A deepening rivalry over foreign policy between Sen. Lindsey Graham and fellow Republican Sen. Rand Paul burst onto the national stage this week when the South Carolina hawk decided to defend an incumbent Democrat against the Kentuckian’s attacks.
After Paul launched TV ads through his political action committee against three Democratic Senators who are up for reelection this year, Graham leapt into action Tuesday and joined Sen. Joe Manchin (D-W.Va.) on a campaign conference call to dispute the ads’ contention that Manchin’s support for foreign aid to Libya, Egypt and Pakistan is not in the country’s best interest.
On that call, Graham may have made the understatement of the year.
“Rand Paul’s a good man. I like working with him on entitlement reform, but he has a little different worldview than I do,” Graham said.

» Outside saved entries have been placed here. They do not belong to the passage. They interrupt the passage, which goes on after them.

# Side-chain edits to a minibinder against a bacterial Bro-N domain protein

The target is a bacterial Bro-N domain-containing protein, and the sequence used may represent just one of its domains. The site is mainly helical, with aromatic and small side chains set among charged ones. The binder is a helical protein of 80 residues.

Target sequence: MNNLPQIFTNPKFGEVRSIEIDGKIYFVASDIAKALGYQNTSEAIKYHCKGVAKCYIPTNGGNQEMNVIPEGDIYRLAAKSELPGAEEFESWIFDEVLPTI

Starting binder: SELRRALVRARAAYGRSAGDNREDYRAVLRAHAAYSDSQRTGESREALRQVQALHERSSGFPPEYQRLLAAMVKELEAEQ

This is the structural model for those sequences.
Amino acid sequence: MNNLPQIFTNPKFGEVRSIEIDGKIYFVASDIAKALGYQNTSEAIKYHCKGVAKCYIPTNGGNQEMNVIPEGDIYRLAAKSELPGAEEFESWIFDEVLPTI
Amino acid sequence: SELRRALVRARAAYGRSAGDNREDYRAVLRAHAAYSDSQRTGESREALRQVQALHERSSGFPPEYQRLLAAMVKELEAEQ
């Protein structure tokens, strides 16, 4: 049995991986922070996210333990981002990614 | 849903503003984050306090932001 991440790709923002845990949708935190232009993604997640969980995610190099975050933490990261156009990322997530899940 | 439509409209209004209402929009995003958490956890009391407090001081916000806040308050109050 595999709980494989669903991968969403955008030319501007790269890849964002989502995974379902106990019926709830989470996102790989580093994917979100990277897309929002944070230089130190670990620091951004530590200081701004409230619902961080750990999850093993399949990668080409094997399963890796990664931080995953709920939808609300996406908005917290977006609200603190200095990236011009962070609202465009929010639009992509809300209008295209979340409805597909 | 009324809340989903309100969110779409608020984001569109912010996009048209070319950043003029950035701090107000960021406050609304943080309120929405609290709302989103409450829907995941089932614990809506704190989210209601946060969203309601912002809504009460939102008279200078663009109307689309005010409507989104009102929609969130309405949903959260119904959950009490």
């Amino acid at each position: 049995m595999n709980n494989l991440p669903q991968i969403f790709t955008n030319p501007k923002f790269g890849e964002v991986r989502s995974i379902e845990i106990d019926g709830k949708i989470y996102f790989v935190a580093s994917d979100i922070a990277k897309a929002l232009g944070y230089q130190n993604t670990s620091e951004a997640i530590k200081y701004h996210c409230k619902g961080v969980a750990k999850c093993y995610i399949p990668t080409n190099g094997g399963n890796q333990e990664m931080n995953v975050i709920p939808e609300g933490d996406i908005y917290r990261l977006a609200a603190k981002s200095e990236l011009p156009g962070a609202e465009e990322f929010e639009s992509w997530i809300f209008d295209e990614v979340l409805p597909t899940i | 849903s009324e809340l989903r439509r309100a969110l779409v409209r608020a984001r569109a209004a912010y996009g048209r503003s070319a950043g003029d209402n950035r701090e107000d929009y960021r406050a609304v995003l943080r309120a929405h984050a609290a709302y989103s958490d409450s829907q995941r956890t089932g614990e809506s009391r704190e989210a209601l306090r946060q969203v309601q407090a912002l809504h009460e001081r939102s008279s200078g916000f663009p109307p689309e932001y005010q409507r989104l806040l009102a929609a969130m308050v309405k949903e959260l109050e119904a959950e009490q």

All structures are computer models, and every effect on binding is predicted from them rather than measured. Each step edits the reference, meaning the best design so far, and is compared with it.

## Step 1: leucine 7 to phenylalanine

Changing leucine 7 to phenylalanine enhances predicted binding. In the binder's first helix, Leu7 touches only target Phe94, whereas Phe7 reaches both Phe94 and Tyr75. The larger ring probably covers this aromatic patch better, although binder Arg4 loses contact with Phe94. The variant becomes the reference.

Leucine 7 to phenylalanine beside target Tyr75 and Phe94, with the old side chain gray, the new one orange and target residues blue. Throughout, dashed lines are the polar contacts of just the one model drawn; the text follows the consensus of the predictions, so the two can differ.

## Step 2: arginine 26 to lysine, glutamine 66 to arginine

But Paul was more direct in his response and questioned Graham’s campaign priorities during an interview with Roll Call. Paul said that while he had well-documented differences with the GOP on some policy issues, he would not take the step of supporting Democrats.
Paul was not swayed by the suggestion that Graham entering the fray in West Virginia doesn’t matter because Manchin is a safe bet to prevail in his rematch with businessman John Raese.
“I think that’s the mental gymnastics to justify why he’s supporting a Democrat in the race,” Paul said.
Though he has not yet signaled an intent to go after GOP candidates, RAND PAC would have no shortage of targets on the GOP side — 30 Republicans voted against the Paul proposal. And Paul took the extra step Wednesday of writing an op-ed for CNN that blasted GOP presidential nominee Mitt Romney’s call to arm Syrian rebels who have been fighting a civil war against the regime of President Bashar Assad, even as Paul argued Romney should be elected president.
Like Paul, Graham has been out stumping for Republicans. He joined Manchin’s conference call from the road in North Carolina, where he was campaigning for Romney.
“I very much would like to have a Republican president, and I would very much like to have a Republican-controlled Senate,” Graham said, “but when it comes to foreign policy and matters of war and national security, I really do try to be bipartisan, and I respect Joe a lot.”
Graham praised Manchin for taking a serious look at the language Paul proposed before deciding to cast a no vote, accusing Paul of promoting a foreign policy that would help al-Qaida by proposing to require America turn off the aid spigot when terrorists attack embassies abroad. The vote on the Paul proposal came in a late-night session shortly before the Senate recessed for the elections.